Entscheidungsstichwort (Thema)

Qualifikation der Tätigkeit von Fotomodellen bei Werbefilmen

 

Leitsatz (redaktionell)

1. Bei einer Zusammenarbeit für eine Dauer von nur 1-3 Tagen kann eine persönliche Abhängigkeit im Rahmen eines Arbeitsverhältnisses nur unter besonderen Umständen entstehen, etwa wenn der Arbeitgeber bereits bei einer nur kurzen Zusammenarbeit maßgebenden Einfluss auf das weitere berufliche Wirken des Arbeitnehmers nehmen könnte. Auch ist bei einer solchen kurzzeitigen Tätigkeit eines Werbemodells regelmäßig weder die Tatsache noch die Notwendigkeit einer Einbindung in die Gesamtorganisation des Betriebes des Auftraggebers gegeben.

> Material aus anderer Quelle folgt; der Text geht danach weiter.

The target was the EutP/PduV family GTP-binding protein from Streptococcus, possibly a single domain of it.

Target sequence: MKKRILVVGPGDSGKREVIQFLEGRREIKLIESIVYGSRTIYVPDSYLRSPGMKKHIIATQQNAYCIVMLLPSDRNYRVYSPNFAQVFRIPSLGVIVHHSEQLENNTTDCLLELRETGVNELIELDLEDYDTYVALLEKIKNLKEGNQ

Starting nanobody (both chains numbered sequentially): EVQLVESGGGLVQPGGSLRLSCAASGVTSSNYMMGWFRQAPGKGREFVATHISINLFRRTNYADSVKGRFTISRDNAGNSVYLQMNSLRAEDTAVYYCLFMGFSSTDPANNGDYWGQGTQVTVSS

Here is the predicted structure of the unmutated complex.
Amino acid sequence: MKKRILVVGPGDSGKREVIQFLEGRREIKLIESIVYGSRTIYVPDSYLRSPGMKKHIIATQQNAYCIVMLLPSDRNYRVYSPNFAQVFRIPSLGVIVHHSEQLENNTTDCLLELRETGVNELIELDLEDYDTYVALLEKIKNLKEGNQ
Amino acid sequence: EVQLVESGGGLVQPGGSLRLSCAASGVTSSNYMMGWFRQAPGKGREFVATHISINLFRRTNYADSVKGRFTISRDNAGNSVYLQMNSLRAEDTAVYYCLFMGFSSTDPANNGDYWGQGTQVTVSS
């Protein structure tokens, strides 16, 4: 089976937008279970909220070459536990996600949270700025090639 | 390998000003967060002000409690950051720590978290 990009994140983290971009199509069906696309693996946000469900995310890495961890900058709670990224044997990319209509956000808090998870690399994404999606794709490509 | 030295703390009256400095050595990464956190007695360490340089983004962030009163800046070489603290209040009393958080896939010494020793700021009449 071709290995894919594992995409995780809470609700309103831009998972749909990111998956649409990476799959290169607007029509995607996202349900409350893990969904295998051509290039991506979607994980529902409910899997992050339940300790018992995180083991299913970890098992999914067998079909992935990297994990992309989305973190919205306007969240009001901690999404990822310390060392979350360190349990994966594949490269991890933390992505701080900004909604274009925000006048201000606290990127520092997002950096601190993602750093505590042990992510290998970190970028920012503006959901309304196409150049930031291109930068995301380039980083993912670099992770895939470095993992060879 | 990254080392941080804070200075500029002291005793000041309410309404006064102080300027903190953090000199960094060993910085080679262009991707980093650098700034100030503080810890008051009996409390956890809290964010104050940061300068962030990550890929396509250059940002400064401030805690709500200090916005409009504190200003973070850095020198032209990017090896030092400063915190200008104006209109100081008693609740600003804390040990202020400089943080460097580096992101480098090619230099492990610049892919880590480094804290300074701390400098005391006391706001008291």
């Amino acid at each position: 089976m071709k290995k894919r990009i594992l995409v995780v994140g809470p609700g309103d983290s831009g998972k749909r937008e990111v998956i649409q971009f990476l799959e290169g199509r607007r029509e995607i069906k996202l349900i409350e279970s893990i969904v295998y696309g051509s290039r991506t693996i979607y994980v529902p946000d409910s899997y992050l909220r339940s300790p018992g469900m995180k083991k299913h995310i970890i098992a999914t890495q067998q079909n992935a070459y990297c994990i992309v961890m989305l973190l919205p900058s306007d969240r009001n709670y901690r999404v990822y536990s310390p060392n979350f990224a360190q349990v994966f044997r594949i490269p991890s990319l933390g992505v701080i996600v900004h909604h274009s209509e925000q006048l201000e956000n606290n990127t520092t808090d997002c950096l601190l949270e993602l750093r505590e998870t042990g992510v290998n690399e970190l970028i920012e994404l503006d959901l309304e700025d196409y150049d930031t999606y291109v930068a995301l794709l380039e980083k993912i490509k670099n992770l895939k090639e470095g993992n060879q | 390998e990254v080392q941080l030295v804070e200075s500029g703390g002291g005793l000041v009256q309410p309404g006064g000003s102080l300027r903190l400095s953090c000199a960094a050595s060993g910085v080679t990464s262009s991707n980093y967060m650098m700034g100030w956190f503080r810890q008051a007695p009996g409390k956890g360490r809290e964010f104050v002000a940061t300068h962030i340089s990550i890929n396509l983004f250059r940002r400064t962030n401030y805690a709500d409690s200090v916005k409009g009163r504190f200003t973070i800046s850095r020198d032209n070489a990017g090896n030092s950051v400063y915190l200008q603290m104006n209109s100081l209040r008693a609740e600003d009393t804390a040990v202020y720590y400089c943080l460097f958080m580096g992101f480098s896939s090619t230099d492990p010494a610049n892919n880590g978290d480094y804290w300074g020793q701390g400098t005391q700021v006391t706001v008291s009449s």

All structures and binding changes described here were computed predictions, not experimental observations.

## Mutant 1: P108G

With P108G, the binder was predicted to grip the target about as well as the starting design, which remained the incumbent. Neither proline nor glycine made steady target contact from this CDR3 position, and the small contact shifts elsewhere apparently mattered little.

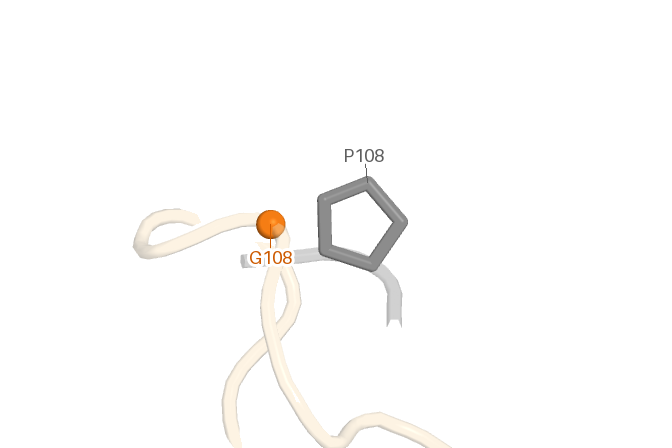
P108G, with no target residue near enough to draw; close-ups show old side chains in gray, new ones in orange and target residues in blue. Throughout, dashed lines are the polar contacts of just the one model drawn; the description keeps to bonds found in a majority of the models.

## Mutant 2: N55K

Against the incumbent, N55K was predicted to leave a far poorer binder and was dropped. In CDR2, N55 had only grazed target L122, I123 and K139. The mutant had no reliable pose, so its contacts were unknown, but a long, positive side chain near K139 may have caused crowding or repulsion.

2. Im Streitfall wurden die Bedingungen der Vertragsgestaltung von den für die Modelle auftretenden Agenturen bestimmt und den Auftraggebern vorgegeben. Die Elemente einer selbständigen Tätigkeit überwogen bei weitem die arbeitnehmerähnlichen Momente, so dass nach dem Gesamtbild der Verhältnisse von einer selbständigen Tätigkeit der Fotomodelle auszugehen war.

 

Normenkette

EStG 1990 § 19 Abs. 1 Nr. 1, § 18 Abs. 1 Nr. 1; EStG 1997 § 19 Abs. 1 Nr. 1, § 18 Abs. 1 Nr. 1

 

Nachgehend

BFH (Urteil vom 14.06.2007; Aktenzeichen VI R 5/06)

 

Tenor

1. Der Haftungsbescheid vom 22. Dezember 1999 in Gestalt der Einspruchsentscheidung vom 10. Februar 2003 in Gestalt des herabgesetzten Haftungsbescheides vom 10. Juni 2003 wird aufgehoben.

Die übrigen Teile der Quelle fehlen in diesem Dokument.